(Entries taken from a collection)
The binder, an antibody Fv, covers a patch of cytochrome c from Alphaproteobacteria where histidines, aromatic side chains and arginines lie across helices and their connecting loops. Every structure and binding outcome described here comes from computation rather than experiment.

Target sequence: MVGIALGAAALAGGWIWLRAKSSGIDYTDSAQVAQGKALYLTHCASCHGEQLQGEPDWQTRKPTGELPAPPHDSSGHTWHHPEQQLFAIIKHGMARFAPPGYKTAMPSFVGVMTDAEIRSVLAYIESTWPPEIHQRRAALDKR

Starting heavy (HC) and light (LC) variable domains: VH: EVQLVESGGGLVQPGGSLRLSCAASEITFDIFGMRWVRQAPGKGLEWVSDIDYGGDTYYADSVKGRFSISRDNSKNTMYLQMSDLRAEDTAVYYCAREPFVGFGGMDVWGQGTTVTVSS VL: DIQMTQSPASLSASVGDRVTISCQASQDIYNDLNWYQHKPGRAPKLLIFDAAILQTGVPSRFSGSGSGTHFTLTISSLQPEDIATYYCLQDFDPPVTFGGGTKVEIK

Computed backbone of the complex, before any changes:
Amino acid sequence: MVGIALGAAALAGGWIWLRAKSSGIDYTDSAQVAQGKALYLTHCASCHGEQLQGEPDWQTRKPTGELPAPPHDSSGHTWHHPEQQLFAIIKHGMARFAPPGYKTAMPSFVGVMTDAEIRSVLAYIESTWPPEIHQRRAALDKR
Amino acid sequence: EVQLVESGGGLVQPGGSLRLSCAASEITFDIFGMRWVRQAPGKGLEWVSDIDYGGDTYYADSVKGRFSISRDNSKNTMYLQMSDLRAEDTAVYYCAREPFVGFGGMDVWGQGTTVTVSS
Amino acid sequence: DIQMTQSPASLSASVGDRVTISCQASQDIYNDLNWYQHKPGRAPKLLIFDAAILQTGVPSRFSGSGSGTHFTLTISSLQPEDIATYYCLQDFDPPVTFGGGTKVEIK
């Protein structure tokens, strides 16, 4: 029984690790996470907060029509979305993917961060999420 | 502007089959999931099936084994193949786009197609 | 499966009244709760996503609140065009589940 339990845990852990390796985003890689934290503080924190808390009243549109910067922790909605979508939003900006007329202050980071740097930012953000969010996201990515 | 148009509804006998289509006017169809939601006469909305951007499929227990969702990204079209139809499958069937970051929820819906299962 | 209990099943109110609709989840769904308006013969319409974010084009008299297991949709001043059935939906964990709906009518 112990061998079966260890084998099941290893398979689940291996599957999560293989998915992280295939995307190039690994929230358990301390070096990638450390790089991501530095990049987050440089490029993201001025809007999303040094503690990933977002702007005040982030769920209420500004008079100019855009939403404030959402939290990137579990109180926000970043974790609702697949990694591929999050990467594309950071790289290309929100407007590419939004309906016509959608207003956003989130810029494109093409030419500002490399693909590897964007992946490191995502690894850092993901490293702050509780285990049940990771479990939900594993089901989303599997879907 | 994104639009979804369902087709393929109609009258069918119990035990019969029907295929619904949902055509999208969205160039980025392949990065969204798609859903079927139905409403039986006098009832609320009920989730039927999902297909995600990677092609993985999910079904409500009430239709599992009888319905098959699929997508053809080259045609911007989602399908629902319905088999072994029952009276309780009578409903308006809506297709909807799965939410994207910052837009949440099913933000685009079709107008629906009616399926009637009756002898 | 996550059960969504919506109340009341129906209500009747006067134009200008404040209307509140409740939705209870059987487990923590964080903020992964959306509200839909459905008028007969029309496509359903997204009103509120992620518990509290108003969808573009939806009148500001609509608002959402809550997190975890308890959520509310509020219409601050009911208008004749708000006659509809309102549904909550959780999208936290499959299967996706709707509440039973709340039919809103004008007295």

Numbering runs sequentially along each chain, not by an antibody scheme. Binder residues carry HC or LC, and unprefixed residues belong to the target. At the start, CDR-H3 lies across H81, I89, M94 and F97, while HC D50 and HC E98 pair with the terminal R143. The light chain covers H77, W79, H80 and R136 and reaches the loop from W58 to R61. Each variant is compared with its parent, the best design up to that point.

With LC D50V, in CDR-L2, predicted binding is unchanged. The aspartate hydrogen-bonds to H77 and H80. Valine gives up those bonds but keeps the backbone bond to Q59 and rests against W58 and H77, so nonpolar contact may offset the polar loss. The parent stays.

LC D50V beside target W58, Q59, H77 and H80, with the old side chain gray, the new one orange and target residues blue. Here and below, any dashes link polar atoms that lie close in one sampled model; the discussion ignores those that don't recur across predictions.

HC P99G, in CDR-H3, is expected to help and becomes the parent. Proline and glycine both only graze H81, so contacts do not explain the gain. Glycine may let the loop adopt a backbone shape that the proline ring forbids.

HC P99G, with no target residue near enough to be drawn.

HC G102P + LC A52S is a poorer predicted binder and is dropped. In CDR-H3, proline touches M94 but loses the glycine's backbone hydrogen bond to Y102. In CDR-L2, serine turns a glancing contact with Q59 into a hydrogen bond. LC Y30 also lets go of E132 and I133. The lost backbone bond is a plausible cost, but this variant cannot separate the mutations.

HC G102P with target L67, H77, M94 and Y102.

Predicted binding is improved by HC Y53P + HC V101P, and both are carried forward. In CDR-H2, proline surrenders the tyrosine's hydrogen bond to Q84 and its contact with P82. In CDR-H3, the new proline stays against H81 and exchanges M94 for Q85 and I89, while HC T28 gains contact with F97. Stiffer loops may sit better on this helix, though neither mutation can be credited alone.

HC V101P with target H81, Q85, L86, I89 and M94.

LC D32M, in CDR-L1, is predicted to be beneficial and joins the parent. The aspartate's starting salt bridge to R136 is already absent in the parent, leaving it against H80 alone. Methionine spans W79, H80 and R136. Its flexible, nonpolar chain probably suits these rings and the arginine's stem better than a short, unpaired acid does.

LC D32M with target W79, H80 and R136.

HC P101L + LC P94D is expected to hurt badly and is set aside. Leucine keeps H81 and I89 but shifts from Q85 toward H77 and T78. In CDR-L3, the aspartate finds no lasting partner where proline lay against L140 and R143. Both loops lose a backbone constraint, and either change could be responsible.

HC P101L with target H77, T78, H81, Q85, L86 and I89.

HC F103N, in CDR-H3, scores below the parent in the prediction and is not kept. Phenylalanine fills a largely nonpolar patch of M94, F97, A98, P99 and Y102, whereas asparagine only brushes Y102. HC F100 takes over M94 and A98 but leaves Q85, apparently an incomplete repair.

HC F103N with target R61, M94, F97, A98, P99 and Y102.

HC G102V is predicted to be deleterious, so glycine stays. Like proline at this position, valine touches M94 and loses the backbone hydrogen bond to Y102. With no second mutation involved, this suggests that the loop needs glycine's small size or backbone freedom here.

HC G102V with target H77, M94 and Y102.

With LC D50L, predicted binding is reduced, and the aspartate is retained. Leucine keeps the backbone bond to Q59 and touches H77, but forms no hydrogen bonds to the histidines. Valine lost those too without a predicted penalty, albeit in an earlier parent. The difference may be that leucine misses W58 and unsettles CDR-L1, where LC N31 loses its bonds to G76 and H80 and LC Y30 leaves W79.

| Requirement |
The records above need copying. Do it exactly.

| Solution to the exercise |
The binder, an antibody Fv, covers a patch of cytochrome c from Alphaproteobacteria where histidines, aromatic side chains and arginines lie across helices and their connecting loops. Every structure and binding outcome described here comes from computation rather than experiment.

Target sequence: MVGIALGAAALAGGWIWLRAKSSGIDYTDSAQVAQGKALYLTHCASCHGEQLQGEPDWQTRKPTGELPAPPHDSSGHTWHHPEQQLFAIIKHGMARFAPPGYKTAMPSFVGVMTDAEIRSVLAYIESTWPPEIHQRRAALDKR

Starting heavy (HC) and light (LC) variable domains: VH: EVQLVESGGGLVQPGGSLRLSCAASEITFDIFGMRWVRQAPGKGLEWVSDIDYGGDTYYADSVKGRFSISRDNSKNTMYLQMSDLRAEDTAVYYCAREPFVGFGGMDVWGQGTTVTVSS VL: DIQMTQSPASLSASVGDRVTISCQASQDIYNDLNWYQHKPGRAPKLLIFDAAILQTGVPSRFSGSGSGTHFTLTISSLQPEDIATYYCLQDFDPPVTFGGGTKVEIK

Computed backbone of the complex, before any changes:
Amino acid sequence: MVGIALGAAALAGGWIWLRAKSSGIDYTDSAQVAQGKALYLTHCASCHGEQLQGEPDWQTRKPTGELPAPPHDSSGHTWHHPEQQLFAIIKHGMARFAPPGYKTAMPSFVGVMTDAEIRSVLAYIESTWPPEIHQRRAALDKR
Amino acid sequence: EVQLVESGGGLVQPGGSLRLSCAASEITFDIFGMRWVRQAPGKGLEWVSDIDYGGDTYYADSVKGRFSISRDNSKNTMYLQMSDLRAEDTAVYYCAREPFVGFGGMDVWGQGTTVTVSS
Amino acid sequence: DIQMTQSPASLSASVGDRVTISCQASQDIYNDLNWYQHKPGRAPKLLIFDAAILQTGVPSRFSGSGSGTHFTLTISSLQPEDIATYYCLQDFDPPVTFGGGTKVEIK
């Protein structure tokens, strides 16, 4: 029984690790996470907060029509979305993917961060999420 | 502007089959999931099936084994193949786009197609 | 499966009244709760996503609140065009589940 339990845990852990390796985003890689934290503080924190808390009243549109910067922790909605979508939003900006007329202050980071740097930012953000969010996201990515 | 148009509804006998289509006017169809939601006469909305951007499929227990969702990204079209139809499958069937970051929820819906299962 | 209990099943109110609709989840769904308006013969319409974010084009008299297991949709001043059935939906964990709906009518 112990061998079966260890084998099941290893398979689940291996599957999560293989998915992280295939995307190039690994929230358990301390070096990638450390790089991501530095990049987050440089490029993201001025809007999303040094503690990933977002702007005040982030769920209420500004008079100019855009939403404030959402939290990137579990109180926000970043974790609702697949990694591929999050990467594309950071790289290309929100407007590419939004309906016509959608207003956003989130810029494109093409030419500002490399693909590897964007992946490191995502690894850092993901490293702050509780285990049940990771479990939900594993089901989303599997879907 | 994104639009979804369902087709393929109609009258069918119990035990019969029907295929619904949902055509999208969205160039980025392949990065969204798609859903079927139905409403039986006098009832609320009920989730039927999902297909995600990677092609993985999910079904409500009430239709599992009888319905098959699929997508053809080259045609911007989602399908629902319905088999072994029952009276309780009578409903308006809506297709909807799965939410994207910052837009949440099913933000685009079709107008629906009616399926009637009756002898 | 996550059960969504919506109340009341129906209500009747006067134009200008404040209307509140409740939705209870059987487990923590964080903020992964959306509200839909459905008028007969029309496509359903997204009103509120992620518990509290108003969808573009939806009148500001609509608002959402809550997190975890308890959520509310509020219409601050009911208008004749708000006659509809309102549904909550959780999208936290499959299967996706709707509440039973709340039919809103004008007295």

Numbering runs sequentially along each chain, not by an antibody scheme. Binder residues carry HC or LC, and unprefixed residues belong to the target. At the start, CDR-H3 lies across H81, I89, M94 and F97, while HC D50 and HC E98 pair with the terminal R143. The light chain covers H77, W79, H80 and R136 and reaches the loop from W58 to R61. Each variant is compared with its parent, the best design up to that point.

With LC D50V, in CDR-L2, predicted binding is unchanged. The aspartate hydrogen-bonds to H77 and H80. Valine gives up those bonds but keeps the backbone bond to Q59 and rests against W58 and H77, so nonpolar contact may offset the polar loss. The parent stays.

LC D50V beside target W58, Q59, H77 and H80, with the old side chain gray, the new one orange and target residues blue. Here and below, any dashes link polar atoms that lie close in one sampled model; the discussion ignores those that don't recur across predictions.

HC P99G, in CDR-H3, is expected to help and becomes the parent. Proline and glycine both only graze H81, so contacts do not explain the gain. Glycine may let the loop adopt a backbone shape that the proline ring forbids.

HC P99G, with no target residue near enough to be drawn.

HC G102P + LC A52S is a poorer predicted binder and is dropped. In CDR-H3, proline touches M94 but loses the glycine's backbone hydrogen bond to Y102. In CDR-L2, serine turns a glancing contact with Q59 into a hydrogen bond. LC Y30 also lets go of E132 and I133. The lost backbone bond is a plausible cost, but this variant cannot separate the mutations.

HC G102P with target L67, H77, M94 and Y102.

Predicted binding is improved by HC Y53P + HC V101P, and both are carried forward. In CDR-H2, proline surrenders the tyrosine's hydrogen bond to Q84 and its contact with P82. In CDR-H3, the new proline stays against H81 and exchanges M94 for Q85 and I89, while HC T28 gains contact with F97. Stiffer loops may sit better on this helix, though neither mutation can be credited alone.

HC V101P with target H81, Q85, L86, I89 and M94.

LC D32M, in CDR-L1, is predicted to be beneficial and joins the parent. The aspartate's starting salt bridge to R136 is already absent in the parent, leaving it against H80 alone. Methionine spans W79, H80 and R136. Its flexible, nonpolar chain probably suits these rings and the arginine's stem better than a short, unpaired acid does.

LC D32M with target W79, H80 and R136.

HC P101L + LC P94D is expected to hurt badly and is set aside. Leucine keeps H81 and I89 but shifts from Q85 toward H77 and T78. In CDR-L3, the aspartate finds no lasting partner where proline lay against L140 and R143. Both loops lose a backbone constraint, and either change could be responsible.

HC P101L with target H77, T78, H81, Q85, L86 and I89.

HC F103N, in CDR-H3, scores below the parent in the prediction and is not kept. Phenylalanine fills a largely nonpolar patch of M94, F97, A98, P99 and Y102, whereas asparagine only brushes Y102. HC F100 takes over M94 and A98 but leaves Q85, apparently an incomplete repair.

HC F103N with target R61, M94, F97, A98, P99 and Y102.

HC G102V is predicted to be deleterious, so glycine stays. Like proline at this position, valine touches M94 and loses the backbone hydrogen bond to Y102. With no second mutation involved, this suggests that the loop needs glycine's small size or backbone freedom here.

HC G102V with target H77, M94 and Y102.

With LC D50L, predicted binding is reduced, and the aspartate is retained. Leucine keeps the backbone bond to Q59 and touches H77, but forms no hydrogen bonds to the histidines. Valine lost those too without a predicted penalty, albeit in an earlier parent. The difference may be that leucine misses W58 and unsettles CDR-L1, where LC N31 loses its bonds to G76 and H80 and LC Y30 leaves W79.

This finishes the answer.